BANGKOK
A Thai court indicted Monday a British migrant rights worker over a report detailing alleged abuses of workers’ rights at a fruit processing company, less than a year after he was acquitted in a defamation case.
Andy Hall faces a maximum sentence of seven years in prison if he is convicted on the charges of defamation and violation of the Computer Crimes Act.
Last October, Hall won a separate criminal trial on the same case when the court dismissed it for “lack of disclosure of all evidence by the prosecution to the defense.” The attorney general had appealed the ruling.
“This is judicial harassment. These people [from the Natural Fruit company] are really abusing the laws,” Hall told Anadolu Agency in a phone interview after the indictment Monday.
Expressing confidence about winning the case “although all this has been very tiring,” he said he was trying to look at the positive side while thinking that “the case can raise attention to the abuses of migrant workers’ rights.”
Hall has been facing charges since the publication in 2013 of a research report, commissioned by Finland-based watchdog Finnwatch, on the work conditions of Myanmar migrant workers in a fruit processing factory owned by Natural Fruit, the largest Thai company in the sector.

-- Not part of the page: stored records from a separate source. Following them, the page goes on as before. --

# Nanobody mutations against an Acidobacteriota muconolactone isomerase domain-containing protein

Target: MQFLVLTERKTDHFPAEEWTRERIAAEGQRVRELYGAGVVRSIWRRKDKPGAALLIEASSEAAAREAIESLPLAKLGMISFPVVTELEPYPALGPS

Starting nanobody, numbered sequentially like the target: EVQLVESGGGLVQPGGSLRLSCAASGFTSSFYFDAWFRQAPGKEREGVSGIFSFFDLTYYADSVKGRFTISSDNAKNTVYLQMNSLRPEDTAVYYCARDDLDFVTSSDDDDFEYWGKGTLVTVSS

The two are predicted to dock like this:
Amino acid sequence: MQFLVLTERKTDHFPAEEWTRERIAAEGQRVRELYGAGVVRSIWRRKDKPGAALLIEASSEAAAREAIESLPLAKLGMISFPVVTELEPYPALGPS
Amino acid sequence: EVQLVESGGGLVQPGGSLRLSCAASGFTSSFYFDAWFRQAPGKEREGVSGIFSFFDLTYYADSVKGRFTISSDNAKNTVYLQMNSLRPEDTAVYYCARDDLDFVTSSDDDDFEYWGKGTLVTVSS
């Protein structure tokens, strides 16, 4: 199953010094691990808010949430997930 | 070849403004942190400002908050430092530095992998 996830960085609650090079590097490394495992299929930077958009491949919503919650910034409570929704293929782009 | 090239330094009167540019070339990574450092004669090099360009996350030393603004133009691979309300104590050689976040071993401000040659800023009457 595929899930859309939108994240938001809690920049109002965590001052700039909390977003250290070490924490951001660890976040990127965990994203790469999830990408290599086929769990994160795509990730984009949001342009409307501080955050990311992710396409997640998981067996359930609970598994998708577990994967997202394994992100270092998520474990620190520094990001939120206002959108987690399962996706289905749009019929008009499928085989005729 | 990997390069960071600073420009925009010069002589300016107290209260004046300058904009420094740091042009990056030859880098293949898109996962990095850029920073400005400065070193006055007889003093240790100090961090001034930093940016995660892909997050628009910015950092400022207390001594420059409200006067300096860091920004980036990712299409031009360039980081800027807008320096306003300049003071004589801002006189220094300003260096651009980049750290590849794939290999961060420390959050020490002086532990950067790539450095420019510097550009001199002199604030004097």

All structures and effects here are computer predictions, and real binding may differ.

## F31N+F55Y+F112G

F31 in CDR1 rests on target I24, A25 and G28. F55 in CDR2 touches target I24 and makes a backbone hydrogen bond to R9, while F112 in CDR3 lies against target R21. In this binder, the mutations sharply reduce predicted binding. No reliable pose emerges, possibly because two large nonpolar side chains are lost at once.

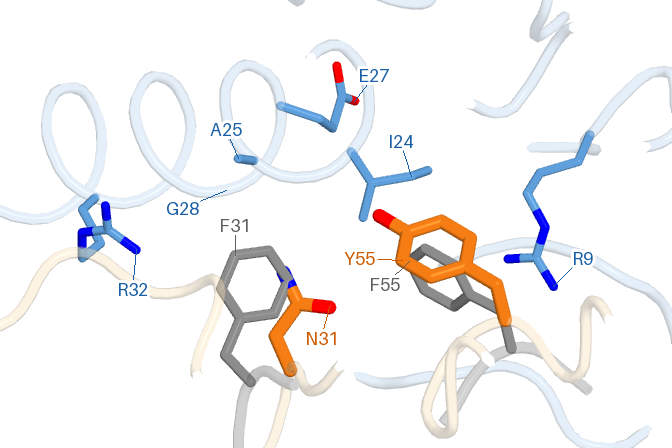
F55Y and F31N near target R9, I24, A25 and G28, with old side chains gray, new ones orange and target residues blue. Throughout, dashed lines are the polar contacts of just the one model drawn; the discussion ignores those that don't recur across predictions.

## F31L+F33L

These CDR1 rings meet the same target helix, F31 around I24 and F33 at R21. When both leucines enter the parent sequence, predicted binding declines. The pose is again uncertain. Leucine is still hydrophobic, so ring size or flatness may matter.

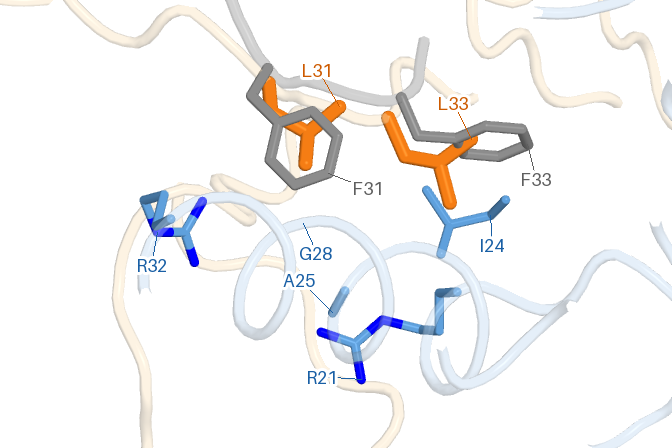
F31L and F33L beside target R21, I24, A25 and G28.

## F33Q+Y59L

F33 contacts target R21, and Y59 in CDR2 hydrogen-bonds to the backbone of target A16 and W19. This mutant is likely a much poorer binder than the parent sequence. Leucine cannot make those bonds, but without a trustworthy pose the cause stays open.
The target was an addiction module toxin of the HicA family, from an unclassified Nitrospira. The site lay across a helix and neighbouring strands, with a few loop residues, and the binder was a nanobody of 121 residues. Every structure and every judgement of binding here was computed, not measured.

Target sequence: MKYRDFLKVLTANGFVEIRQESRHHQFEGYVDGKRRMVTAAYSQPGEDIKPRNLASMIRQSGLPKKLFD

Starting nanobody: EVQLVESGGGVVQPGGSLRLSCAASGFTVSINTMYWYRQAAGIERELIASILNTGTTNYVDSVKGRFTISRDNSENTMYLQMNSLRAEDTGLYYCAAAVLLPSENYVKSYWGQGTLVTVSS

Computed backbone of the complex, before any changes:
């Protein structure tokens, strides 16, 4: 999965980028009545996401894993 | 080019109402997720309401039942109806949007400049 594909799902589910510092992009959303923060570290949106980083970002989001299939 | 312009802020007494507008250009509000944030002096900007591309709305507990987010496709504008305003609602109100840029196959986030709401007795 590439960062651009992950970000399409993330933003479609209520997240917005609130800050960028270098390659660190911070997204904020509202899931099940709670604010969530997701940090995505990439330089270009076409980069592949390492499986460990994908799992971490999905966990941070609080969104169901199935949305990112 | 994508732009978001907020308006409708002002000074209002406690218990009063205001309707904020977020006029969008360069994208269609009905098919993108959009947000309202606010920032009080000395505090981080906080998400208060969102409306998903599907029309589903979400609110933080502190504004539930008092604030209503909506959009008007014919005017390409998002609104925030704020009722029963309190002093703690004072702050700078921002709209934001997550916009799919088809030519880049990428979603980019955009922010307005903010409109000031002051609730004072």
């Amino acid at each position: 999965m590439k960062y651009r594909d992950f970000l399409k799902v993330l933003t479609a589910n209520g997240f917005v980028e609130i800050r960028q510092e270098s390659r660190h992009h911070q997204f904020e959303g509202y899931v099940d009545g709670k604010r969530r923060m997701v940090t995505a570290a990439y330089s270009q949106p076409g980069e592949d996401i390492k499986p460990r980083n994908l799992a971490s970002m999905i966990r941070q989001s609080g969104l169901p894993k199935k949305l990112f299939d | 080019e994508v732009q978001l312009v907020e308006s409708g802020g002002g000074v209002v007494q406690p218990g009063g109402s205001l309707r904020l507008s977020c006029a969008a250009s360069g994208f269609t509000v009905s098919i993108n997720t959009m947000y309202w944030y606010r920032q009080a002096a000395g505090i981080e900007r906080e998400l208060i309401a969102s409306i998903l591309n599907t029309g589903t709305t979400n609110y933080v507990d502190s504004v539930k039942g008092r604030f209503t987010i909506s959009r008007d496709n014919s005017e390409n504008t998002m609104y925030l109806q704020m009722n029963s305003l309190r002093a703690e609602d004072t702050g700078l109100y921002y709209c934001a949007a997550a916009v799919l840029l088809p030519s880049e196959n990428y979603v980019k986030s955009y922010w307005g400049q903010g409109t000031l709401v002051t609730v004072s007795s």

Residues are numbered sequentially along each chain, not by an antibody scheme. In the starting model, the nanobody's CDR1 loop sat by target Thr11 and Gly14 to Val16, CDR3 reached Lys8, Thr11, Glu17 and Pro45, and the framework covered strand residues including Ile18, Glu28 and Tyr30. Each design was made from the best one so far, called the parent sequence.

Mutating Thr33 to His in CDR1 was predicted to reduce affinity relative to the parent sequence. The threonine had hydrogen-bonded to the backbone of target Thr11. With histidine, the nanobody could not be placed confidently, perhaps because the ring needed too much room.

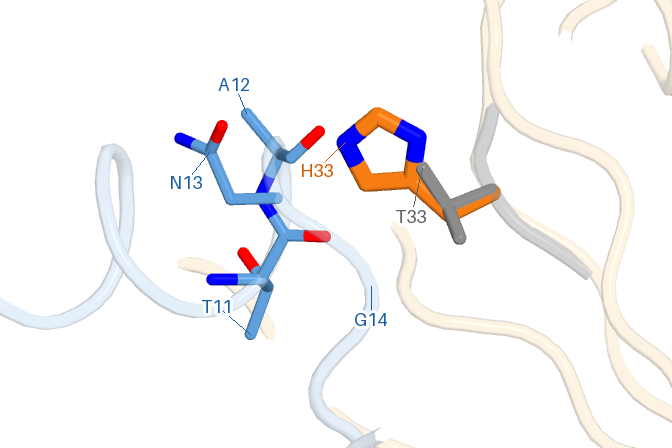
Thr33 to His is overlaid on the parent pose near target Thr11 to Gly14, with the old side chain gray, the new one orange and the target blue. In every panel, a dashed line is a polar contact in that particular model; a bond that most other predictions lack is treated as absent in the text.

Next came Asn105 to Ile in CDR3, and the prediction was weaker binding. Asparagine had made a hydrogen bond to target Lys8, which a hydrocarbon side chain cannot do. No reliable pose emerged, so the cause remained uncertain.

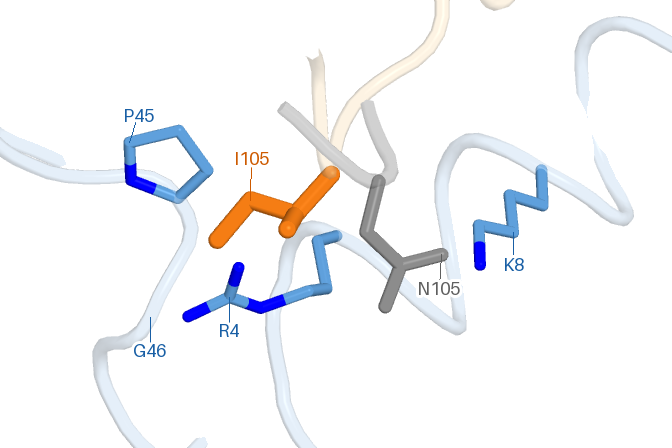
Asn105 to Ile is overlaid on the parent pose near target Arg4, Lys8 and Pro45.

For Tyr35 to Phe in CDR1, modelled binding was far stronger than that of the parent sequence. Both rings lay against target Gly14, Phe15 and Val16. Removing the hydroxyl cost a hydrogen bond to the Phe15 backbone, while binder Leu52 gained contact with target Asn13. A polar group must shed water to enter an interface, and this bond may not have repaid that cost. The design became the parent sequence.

The report based on interviews with factory workers incriminated the company for its poor treatment of migrant workers, including wages below the legal minimum, long work hours and confiscation of passports.
Sonja Vartiala, executive director of Finnwatch, released a statement after Monday’s ruling criticizing the Bangkok South Criminal Court for passing on the opportunity “to put an end to a saga of intimidation already lasting 30-months aimed at nothing but gagging a human rights defender.”
“Regrettably, the court chose instead to press on with a trial of these unfounded charges,” she added.
Natural Fruit has filed a total of four cases – two of them criminal and two civil – against Hall under Thailand’s severe defamation laws following the publication of the “Cheap Has a High Price” report.
The civil cases are seeking 4 million baht ($112,000) in compensation for alleged damage to the company’s reputation.
“To equate someone’s reputation with another person’s liberty is always disproportionate,” said Vartiala. “Thailand should abolish its criminal defamation laws as they infringe on freedom of expression.”
The first hearing for the second criminal case is set to be held Oct. 19, while a decision on the appeal of the first case is expected Sept. 25.
Millions of migrant workers underpin much of the Thai economy but are often exploited and deprived of rights, according to labor organizations.
Around two million Myanmar migrant workers are working in Thailand, mostly in the food, fishing and construction industries. Many of these migrant workers do not have proper documentation and are vulnerable to exploitation.
The Thai junta, who took power in a military coup last year, has said that it wants to "regularize" migrant workers in order to protect their rights. Besides workers from Myanmar, many Cambodian and Laotian migrants also work in poor conditions in Thailand.